Trade sources said that at one point, a series of demands from India, which sees itself as the champion of poor farmers and fishermen as well as developing countries, seemed intent on paralyzing talks, but facilities were found.

WTO rules state that all decisions are to be made unanimously, with any member alone able to exercise a veto.

The package, which Okonjo-Iweala described as “unprecedented,” included the two largest deals under consideration — on fisheries and a partial waiver of intellectual property rights for COVID-19 vaccines.

The Fishing Subsidy Reduction Agreement is the second multilateral agreement establishing new global trade rules reached in the WTO’s 27-year history, and it is far more ambitious than the first, which was designed to cut red tape.

The fisheries subsidy deal has the potential to reverse the collapse of fish stocks. Although significantly reduced in size, it still commands approval.

“This is a turning point in addressing one of the main drivers of global overfishing.” said Isabel Jarrett, campaign manager for the Pew Charitable Trusts to cut harmful subsidies to fisheries.

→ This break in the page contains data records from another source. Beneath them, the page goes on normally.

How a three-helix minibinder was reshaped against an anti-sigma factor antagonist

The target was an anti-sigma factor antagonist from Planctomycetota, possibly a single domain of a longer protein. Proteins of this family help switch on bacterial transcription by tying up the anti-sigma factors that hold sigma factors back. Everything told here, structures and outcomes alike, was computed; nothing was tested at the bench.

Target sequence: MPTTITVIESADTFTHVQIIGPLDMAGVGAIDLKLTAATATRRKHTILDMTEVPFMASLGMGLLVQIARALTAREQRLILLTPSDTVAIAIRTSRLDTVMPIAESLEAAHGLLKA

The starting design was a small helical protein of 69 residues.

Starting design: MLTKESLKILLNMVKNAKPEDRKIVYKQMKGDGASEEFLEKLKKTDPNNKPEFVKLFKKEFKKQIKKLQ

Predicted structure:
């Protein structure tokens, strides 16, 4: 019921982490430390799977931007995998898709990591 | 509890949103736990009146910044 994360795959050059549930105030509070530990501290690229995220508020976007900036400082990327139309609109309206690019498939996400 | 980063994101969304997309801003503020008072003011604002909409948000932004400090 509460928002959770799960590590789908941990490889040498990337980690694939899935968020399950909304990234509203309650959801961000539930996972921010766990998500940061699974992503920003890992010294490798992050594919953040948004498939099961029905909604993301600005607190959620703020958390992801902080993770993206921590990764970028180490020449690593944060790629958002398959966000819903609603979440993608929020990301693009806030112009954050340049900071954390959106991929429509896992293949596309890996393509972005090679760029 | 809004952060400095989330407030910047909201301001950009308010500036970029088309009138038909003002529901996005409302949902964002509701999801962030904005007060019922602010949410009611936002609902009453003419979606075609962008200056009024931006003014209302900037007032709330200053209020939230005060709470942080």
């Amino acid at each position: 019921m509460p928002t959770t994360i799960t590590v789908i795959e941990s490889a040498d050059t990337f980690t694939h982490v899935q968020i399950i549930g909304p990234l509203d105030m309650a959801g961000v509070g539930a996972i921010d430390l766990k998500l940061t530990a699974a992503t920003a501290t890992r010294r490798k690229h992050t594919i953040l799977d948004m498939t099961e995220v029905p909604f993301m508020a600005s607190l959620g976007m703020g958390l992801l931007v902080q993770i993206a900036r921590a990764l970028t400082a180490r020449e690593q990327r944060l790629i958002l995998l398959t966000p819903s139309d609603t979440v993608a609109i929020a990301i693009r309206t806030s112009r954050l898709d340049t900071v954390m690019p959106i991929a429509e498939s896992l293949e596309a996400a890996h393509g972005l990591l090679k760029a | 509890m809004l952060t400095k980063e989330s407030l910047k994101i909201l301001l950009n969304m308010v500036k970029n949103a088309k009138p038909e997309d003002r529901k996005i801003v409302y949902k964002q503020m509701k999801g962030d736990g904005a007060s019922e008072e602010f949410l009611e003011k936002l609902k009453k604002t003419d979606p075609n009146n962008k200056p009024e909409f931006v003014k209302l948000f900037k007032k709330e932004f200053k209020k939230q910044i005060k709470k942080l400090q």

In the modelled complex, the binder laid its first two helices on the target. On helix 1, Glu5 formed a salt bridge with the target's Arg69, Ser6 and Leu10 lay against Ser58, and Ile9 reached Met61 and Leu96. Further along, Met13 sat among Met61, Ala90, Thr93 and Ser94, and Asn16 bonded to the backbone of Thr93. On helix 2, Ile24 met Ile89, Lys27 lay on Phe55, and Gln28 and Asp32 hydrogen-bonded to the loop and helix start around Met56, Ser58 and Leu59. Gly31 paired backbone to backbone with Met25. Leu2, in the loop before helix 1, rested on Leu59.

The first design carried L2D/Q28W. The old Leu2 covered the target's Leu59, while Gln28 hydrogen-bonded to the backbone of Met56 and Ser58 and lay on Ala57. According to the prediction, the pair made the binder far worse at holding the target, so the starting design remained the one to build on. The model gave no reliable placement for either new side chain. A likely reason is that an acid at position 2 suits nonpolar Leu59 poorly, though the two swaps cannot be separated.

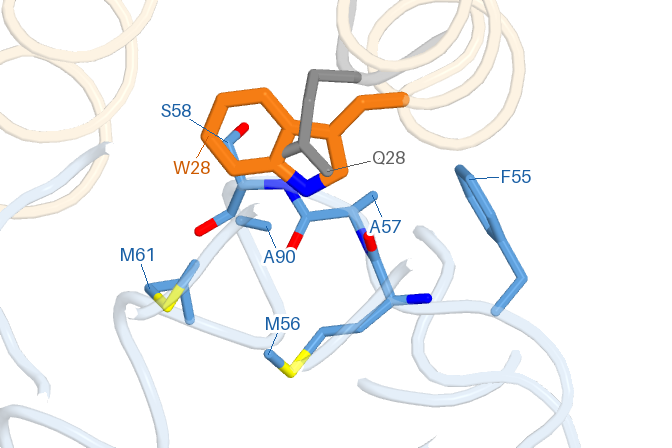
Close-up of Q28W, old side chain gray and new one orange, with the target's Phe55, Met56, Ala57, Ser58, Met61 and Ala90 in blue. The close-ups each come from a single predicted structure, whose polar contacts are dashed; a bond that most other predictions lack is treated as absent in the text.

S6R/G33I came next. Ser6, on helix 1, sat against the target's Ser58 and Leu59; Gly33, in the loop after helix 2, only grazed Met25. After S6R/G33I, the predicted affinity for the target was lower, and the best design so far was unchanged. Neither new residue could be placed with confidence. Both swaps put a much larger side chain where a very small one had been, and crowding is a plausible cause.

A deal to partially waive intellectual property to allow developing countries to produce and export COVID-19 vaccines divided the WTO for nearly two years, but it eventually passed. It has also come under fire from campaign groups who say it is barely expanding on the existing exemption in WTO rules and is too narrow by not covering treatments and diagnoses.

“Put simply, it’s a technocratic ploy meant to save reputations, not lives,” said Max Lawson, co-chair of the People’s Vaccine Alliance.

An agreement was also reached Thursday, on maintaining a freeze on e-commerce tariffs, which are vital to allowing the free flow of data around the world. Read more

In general, many observers were widely supportive and said the deals should strengthen the World Trade Organization, whose ability to intervene in trade disputes had been weakened by former US President Donald Trump, and put it on a path of reform.

“There is now a package on the table at (the ministerial conference) that will provide a real boost to the credibility and strength of the WTO system,” John Denton, Secretary-General of the International Chamber of Commerce, said before approving the package.